Woaaaaa...dont confuse this with the bennie Rhizopus which produces chitosan and synergizes with other bennies.
This write up makes compost not worth it. You can get the same results without such effort. I just took a note from mushroom cultivation and applied that to bennie cultivation. Works well, and is easy. Grow complex bennie cultures on steril substrate. Also, I have a selective sub for a particular fungi/bacteria system; works well with a quick open air microwave pasteurization. Basically, your bennies at the hydro shop for cents on the dollar applied at enormously higher rates serving as organic nutes for the plant.
Also, I am growing compost measured at 150-170 for +7 days now. Observed wild fire fang just happening randomly (mixed the sub on the ground because dust actually is a good source of thermophiles). It is mildly anaerobic and smells of horse dung. My compost is derived from saprophytic bacterial bennies (many bennies are mutant phenos of standard bacteria, so heat up your plant enhancing bennies for superposting)
Originally Posted by TheNewGuy2012
BEWARE THE Cobweb Mold!!!
Cobweb mold or Dactylium Mildew (Hypomyces sp.)
A cottony mycelium grows over casing. When it contacts a mushroom, the mycelium soon envelopes the mushroom with a soft mildewy mycelium and causes a soft rot. It is also a parasite of wild mushrooms.
Cobweb mold is darker than mycelium... almost grey as compared to white. The difference in color is sometimes hard to tell for somebody that hasn't seen them side by side before. Cobweb has several other indicators... the one that sticks out is the speed of growth. A small patch the size of a dime will spread to cover an entire jar/casing in just a day or two. Cobweb is also very very fine strands, while mycelium tends to be thicker ropes.
Cobweb mold is favored by high humidity. Control strategies include lowering humidity and /or increasing air circulation.

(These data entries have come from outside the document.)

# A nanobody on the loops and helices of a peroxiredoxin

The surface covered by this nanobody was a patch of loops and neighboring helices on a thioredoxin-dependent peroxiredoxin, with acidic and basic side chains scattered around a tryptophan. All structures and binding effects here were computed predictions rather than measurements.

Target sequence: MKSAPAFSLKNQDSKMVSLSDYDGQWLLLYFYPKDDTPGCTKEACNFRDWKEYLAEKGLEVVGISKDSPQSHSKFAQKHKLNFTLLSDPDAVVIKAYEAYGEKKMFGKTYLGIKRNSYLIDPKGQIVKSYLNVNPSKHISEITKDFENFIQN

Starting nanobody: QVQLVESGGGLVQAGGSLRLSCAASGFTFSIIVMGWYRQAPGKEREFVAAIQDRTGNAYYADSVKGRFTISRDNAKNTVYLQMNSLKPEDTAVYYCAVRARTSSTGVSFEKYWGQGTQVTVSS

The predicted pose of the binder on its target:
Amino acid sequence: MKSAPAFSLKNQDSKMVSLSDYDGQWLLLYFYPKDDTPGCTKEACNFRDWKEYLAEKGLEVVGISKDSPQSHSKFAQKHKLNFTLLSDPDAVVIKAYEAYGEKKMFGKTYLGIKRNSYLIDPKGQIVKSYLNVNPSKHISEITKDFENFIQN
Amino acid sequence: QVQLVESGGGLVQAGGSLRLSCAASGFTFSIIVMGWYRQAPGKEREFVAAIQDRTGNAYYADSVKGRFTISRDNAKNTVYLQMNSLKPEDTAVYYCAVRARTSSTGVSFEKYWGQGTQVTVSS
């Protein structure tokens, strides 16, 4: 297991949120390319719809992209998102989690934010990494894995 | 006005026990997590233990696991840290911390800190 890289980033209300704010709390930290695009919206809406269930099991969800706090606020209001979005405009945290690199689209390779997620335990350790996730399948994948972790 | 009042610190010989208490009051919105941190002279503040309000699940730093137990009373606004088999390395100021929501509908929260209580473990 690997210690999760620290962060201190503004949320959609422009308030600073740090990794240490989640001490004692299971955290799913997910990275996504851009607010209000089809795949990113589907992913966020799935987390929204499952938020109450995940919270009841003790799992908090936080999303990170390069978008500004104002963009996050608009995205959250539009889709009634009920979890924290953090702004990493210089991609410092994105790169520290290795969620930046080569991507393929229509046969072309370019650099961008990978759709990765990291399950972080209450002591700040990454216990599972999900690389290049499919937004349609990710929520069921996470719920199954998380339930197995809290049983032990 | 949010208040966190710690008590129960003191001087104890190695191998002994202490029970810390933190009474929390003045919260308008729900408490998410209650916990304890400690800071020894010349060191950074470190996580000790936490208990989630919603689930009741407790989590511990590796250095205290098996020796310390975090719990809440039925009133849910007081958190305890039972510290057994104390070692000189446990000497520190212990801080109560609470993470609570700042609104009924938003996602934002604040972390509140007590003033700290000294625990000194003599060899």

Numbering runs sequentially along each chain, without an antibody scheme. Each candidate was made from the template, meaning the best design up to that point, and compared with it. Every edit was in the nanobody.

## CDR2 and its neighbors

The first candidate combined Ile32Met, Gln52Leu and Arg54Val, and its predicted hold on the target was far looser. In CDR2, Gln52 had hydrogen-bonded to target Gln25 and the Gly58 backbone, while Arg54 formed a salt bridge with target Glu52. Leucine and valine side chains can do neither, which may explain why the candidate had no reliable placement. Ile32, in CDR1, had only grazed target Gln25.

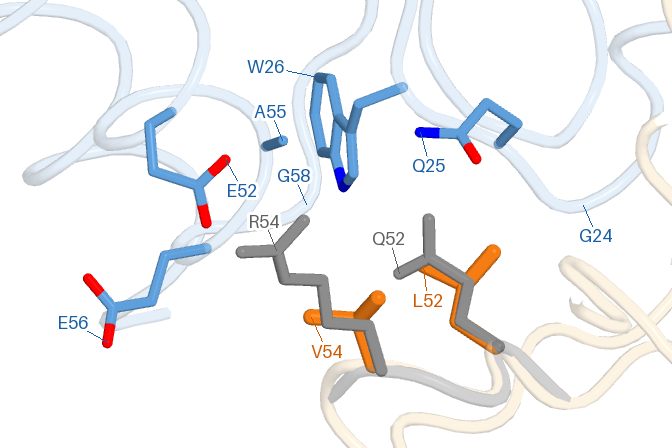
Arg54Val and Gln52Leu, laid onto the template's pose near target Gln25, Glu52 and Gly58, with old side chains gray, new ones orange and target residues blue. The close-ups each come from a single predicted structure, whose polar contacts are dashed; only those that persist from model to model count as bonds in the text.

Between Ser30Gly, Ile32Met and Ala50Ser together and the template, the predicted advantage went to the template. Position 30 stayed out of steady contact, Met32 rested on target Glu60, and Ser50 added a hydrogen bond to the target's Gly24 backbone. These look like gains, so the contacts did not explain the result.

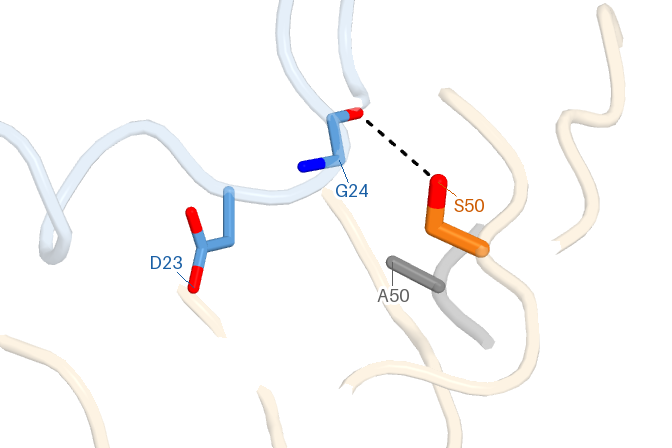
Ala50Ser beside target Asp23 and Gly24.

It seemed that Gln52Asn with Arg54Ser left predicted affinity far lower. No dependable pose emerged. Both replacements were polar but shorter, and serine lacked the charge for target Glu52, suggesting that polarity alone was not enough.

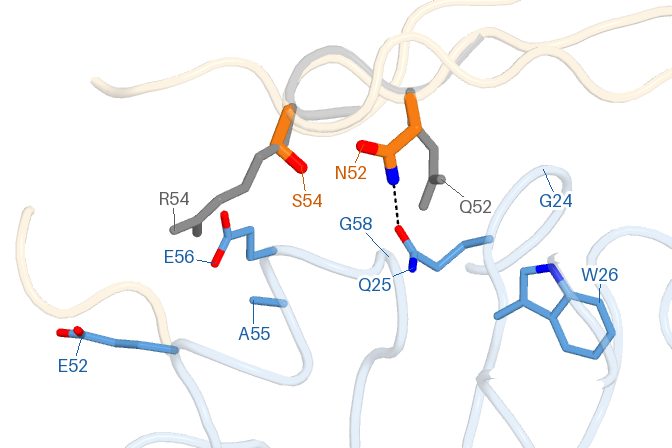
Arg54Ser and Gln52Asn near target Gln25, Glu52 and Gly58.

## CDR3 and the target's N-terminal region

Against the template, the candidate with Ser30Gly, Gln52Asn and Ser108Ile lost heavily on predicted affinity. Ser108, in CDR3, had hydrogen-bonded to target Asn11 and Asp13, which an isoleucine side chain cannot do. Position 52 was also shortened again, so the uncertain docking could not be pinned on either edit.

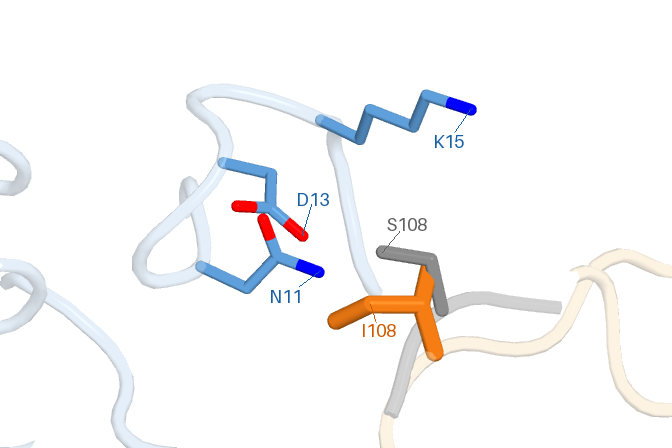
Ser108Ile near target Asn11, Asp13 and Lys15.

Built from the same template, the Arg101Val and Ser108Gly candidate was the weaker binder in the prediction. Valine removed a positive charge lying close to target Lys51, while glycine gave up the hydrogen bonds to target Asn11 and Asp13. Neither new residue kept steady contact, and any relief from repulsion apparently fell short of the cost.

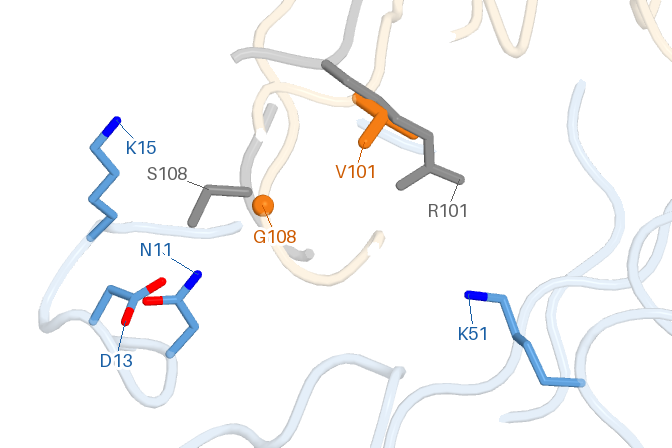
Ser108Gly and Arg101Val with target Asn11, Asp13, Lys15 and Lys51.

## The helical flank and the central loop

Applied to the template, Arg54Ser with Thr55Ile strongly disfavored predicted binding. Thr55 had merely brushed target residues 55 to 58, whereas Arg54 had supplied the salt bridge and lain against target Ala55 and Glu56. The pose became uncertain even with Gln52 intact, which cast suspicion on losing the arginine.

Why is ammonia bad? I use it a lot and favor ammonia sources in flower. Never liked high nitrate formula. I get the pH thing, but that is easily managed.

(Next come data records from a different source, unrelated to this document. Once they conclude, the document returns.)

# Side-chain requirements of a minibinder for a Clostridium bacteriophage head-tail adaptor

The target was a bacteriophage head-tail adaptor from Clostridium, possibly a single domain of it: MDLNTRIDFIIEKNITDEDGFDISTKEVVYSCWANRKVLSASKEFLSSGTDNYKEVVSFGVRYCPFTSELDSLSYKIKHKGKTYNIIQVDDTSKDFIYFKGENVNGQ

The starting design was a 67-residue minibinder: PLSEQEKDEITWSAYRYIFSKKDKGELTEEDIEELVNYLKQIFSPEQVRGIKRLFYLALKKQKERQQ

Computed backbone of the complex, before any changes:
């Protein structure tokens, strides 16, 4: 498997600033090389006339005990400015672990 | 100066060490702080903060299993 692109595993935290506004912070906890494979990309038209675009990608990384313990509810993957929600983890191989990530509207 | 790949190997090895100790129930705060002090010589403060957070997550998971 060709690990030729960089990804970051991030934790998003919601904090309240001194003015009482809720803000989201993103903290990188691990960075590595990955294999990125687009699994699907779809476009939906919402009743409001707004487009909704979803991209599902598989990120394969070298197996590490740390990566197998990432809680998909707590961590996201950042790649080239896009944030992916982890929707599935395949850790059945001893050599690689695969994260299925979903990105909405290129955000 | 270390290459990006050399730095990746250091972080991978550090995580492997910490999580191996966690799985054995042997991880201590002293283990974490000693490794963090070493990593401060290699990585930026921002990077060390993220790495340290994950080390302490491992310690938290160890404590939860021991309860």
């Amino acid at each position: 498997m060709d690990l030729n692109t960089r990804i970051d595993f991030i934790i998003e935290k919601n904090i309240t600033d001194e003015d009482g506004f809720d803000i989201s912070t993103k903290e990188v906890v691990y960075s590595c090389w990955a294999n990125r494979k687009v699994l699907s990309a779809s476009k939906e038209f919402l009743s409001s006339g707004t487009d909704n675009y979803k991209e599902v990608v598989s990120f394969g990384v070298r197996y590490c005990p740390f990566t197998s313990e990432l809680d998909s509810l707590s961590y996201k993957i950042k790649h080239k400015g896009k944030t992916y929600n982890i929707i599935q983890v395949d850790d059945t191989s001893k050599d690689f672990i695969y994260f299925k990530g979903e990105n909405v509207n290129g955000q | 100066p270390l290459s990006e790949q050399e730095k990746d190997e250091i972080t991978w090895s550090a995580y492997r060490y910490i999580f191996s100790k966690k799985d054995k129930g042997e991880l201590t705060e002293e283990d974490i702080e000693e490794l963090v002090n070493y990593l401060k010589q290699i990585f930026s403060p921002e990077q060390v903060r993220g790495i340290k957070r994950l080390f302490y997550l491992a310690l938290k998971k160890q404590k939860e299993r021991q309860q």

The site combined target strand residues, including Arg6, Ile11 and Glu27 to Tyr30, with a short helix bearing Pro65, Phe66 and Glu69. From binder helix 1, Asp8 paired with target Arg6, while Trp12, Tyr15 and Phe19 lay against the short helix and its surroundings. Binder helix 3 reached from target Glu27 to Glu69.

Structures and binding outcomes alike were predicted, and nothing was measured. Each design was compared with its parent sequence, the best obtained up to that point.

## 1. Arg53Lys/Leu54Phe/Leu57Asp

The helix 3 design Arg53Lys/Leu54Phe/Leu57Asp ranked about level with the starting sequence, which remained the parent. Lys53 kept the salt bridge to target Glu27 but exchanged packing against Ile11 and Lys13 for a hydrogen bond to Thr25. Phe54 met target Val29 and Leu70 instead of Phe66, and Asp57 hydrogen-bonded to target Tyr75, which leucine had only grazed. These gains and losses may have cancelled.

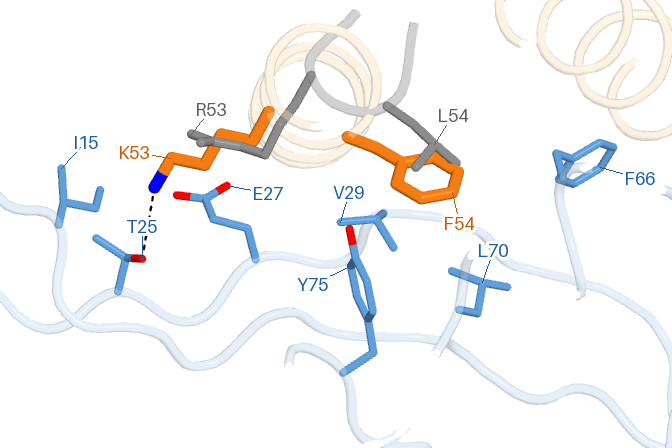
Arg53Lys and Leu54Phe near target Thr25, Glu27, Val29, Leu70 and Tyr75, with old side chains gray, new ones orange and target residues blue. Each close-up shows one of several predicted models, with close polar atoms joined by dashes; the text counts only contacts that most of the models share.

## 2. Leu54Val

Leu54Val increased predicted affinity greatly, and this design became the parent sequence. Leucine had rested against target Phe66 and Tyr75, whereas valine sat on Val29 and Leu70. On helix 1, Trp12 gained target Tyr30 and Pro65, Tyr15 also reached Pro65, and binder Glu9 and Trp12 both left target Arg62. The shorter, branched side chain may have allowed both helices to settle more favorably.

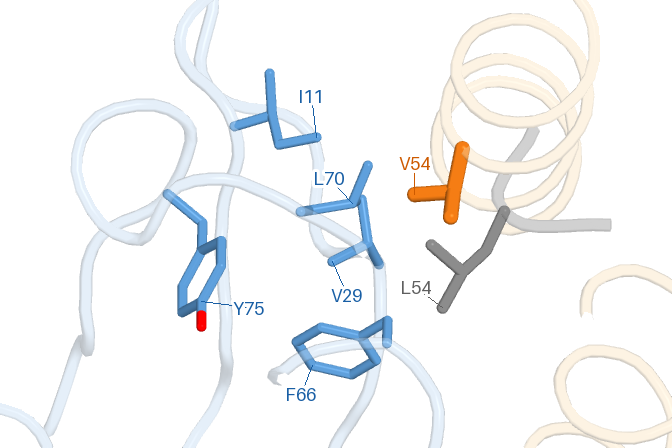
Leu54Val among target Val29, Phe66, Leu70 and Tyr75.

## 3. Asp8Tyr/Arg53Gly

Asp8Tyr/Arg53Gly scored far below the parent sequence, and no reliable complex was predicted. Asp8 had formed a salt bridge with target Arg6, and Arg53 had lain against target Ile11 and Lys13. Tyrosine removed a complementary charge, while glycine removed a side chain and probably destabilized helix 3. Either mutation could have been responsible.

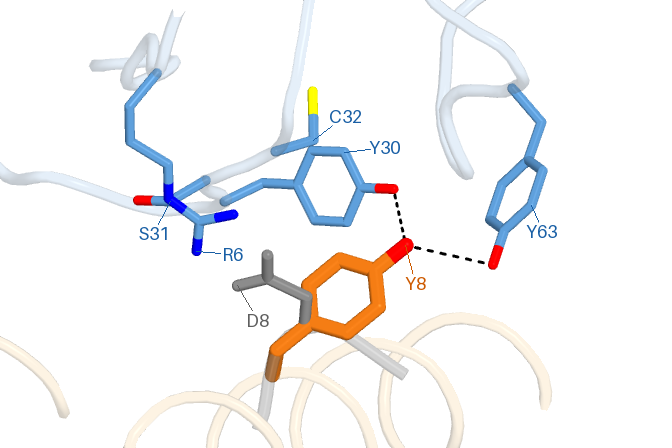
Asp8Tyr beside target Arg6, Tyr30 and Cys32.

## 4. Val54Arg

The air and compost temps are held at 135-140f for 2-6 hours. The purpose of pasteurization is to kill or neutralize all harmful organisms in the compost, compost container and the room. These are mainly nematodes, eggs and larvae of flies, mites, harmful fungi and their spores. The length of time needed generally depends o the depth of fill. Deeper compost layers require more time than shallow ones. In general, two hours at 140F is sufficient. Compost temperatures above 140F must be avoided because the inactivate fungi and actinomycetes while at the same time stimulating the ammonifying bacteria. If temps do go above 140F, be sure there is a generous supply of fresh air.